We have gathered at Heywood Hill, the venerable Curzon Street bookshop where Paddy, as he was always known to friends and fans, had an account for decades. The pilgrims are a caravan of travel writers and publishers, friends, acolytes, devotees and disciples, for such is the admiration—shading into unadulterated hero worship in some quarters—for a man considered one of the great prose stylists of the 20th century. Our group includes the travel writers Colin Thubron, Sara Wheeler, Anthony Sattin, Jason Elliot and Robert Macfarlane, the writers and historians Jason Goodwin and Fergus Fleming, publishers Roland Philipps and Barnaby Rogerson (in a tangerine linen suit), Mark Amory of the Spectator, an exuberant throng expertly marshalled by Paddy's biographer Artemis Cooper.
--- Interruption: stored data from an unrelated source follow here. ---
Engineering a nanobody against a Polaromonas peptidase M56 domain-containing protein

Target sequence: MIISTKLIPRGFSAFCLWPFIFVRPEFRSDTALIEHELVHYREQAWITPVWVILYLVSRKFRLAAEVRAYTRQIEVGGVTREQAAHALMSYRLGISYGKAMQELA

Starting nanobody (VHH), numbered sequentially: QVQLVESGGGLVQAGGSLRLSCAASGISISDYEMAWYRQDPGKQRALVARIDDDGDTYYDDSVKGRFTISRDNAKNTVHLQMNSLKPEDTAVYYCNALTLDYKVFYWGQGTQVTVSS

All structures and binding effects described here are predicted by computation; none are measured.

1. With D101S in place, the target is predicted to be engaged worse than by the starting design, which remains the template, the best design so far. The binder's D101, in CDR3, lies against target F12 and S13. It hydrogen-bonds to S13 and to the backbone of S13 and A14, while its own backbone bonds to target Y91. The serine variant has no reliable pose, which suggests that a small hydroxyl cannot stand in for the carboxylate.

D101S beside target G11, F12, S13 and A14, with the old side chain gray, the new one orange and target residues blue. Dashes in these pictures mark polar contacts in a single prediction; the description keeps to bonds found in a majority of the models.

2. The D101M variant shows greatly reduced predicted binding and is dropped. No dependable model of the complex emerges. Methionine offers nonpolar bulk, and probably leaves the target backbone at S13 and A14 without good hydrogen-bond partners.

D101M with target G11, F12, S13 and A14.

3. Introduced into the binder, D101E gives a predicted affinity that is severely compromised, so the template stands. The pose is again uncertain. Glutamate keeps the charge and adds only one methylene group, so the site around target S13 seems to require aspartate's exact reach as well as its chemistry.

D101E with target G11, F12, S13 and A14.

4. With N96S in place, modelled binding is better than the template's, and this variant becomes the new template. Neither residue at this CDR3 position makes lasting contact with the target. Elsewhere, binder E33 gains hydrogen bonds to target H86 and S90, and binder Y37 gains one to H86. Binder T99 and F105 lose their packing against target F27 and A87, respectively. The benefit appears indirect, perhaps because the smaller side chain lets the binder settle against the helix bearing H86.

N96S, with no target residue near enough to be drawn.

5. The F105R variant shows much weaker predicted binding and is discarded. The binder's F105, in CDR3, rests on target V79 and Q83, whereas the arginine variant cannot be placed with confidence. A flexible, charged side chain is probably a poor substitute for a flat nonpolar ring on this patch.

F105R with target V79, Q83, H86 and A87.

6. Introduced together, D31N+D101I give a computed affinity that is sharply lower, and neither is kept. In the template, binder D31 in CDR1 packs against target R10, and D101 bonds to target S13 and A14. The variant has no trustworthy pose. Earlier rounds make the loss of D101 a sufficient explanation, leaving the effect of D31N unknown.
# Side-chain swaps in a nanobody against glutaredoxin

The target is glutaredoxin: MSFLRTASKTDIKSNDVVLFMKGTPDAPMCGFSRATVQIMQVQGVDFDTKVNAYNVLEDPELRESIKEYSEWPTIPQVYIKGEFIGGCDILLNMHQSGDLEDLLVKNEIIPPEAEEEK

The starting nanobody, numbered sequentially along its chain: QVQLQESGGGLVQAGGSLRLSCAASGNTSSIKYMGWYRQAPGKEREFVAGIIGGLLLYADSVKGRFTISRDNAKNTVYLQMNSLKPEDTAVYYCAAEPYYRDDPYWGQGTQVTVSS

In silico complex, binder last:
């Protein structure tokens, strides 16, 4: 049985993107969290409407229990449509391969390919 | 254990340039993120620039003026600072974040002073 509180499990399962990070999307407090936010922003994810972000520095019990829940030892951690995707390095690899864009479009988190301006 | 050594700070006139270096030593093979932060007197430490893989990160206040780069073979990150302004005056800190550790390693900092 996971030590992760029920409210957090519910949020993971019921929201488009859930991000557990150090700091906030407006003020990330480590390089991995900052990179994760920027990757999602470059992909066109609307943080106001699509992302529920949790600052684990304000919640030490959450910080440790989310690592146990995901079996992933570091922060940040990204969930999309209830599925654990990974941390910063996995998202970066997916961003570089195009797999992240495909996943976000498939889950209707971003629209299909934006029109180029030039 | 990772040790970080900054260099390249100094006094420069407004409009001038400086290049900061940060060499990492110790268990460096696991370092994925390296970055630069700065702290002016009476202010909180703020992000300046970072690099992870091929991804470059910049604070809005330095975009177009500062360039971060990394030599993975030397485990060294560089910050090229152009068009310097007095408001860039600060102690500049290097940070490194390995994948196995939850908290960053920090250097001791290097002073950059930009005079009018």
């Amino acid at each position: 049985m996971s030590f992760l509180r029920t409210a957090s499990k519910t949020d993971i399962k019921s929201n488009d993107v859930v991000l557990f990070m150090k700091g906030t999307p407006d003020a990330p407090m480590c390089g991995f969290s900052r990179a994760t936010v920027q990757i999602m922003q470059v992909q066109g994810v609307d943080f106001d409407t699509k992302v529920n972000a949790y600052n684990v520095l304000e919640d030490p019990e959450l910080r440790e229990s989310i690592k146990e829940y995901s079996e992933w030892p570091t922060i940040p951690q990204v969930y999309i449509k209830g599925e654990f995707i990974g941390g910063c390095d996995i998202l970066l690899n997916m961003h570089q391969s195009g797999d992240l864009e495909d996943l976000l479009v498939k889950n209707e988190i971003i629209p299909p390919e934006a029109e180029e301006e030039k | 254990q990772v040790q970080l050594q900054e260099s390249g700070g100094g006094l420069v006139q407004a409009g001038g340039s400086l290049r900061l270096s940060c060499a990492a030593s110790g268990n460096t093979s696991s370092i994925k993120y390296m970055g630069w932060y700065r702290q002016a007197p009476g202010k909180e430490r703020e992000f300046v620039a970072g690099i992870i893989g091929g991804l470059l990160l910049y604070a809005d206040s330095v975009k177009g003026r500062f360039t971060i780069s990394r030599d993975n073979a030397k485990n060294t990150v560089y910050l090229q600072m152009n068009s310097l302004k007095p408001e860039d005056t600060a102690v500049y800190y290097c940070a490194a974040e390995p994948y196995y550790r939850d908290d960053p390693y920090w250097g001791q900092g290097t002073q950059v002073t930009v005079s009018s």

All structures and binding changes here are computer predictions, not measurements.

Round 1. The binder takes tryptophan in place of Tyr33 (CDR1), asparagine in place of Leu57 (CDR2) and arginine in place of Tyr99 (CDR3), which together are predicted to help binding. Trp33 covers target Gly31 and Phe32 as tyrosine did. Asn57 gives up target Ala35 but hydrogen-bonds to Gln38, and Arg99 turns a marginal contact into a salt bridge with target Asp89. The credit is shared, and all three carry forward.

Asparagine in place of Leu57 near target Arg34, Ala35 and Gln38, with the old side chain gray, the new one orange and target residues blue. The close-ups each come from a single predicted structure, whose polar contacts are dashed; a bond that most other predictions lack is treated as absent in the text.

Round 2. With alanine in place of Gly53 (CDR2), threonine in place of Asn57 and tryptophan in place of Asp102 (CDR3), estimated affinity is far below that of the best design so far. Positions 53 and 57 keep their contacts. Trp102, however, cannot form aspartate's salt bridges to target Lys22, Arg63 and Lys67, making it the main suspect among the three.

It is not surprising that a man who wrote like an angel, fought like a knight and had beautiful women swooning at his feet for most of his adult life should attract such a following and such affection. Few men can claim to have walked across a continent, fallen in love with a princess, kidnapped a German general, joined a Greek cavalry charge and written a string of masterpieces.

"Patrick Leigh Fermor, the man, could have sprung from the pages of Cervantes or Homer, and we revere him at Heywood Hill for his courage, style and beautiful manners," says Nicky Dunne, chairman of the bookshop, who dreamt up this expedition. 

Paddy lived above the shop briefly in 1947 with Joan, his future wife. In 1965, horrified to have discovered how Communism had destroyed so many of his friends in the Europe he had walked across in 1933-34—"disaster overtook them all"—he set up an account at Heywood Hill for the great love of his youth, the Byzantine princess and artist Balasha Cantacuzene. "He couldn't do much but he could make sure that at least she was never without good books," says Cooper.

Our unruly, traffic-blocking gaggle spills out onto Curzon Street to the astonishment of passers-by—30 men and women sporting bright blue earpieces is a curious sight—and ducks into Shepherd Market to our next stop, 28 Market Street: four square windows above the "PLUS NEWS" newsagent. Having been kicked out of almost every school he had attended, Paddy washed up here as a restless 18-year-old with literary longings and a diminutive allowance. His long-suffering landlady, assaulted by endless revelry, was Miss Beatrice Stewart, an artist's model who had sat for Sargent and Augustus John and was later immortalised in bronze as the Angel of Peace in Adrian Jones's Quadriga of War on the Wellington Arch at Hyde Park Corner. "I can never pass the top of Constitution Hill without thinking of her and gazing up at the winged and wreath-bearing goddess sailing across the sky," Paddy wrote in a typical flight of fancy.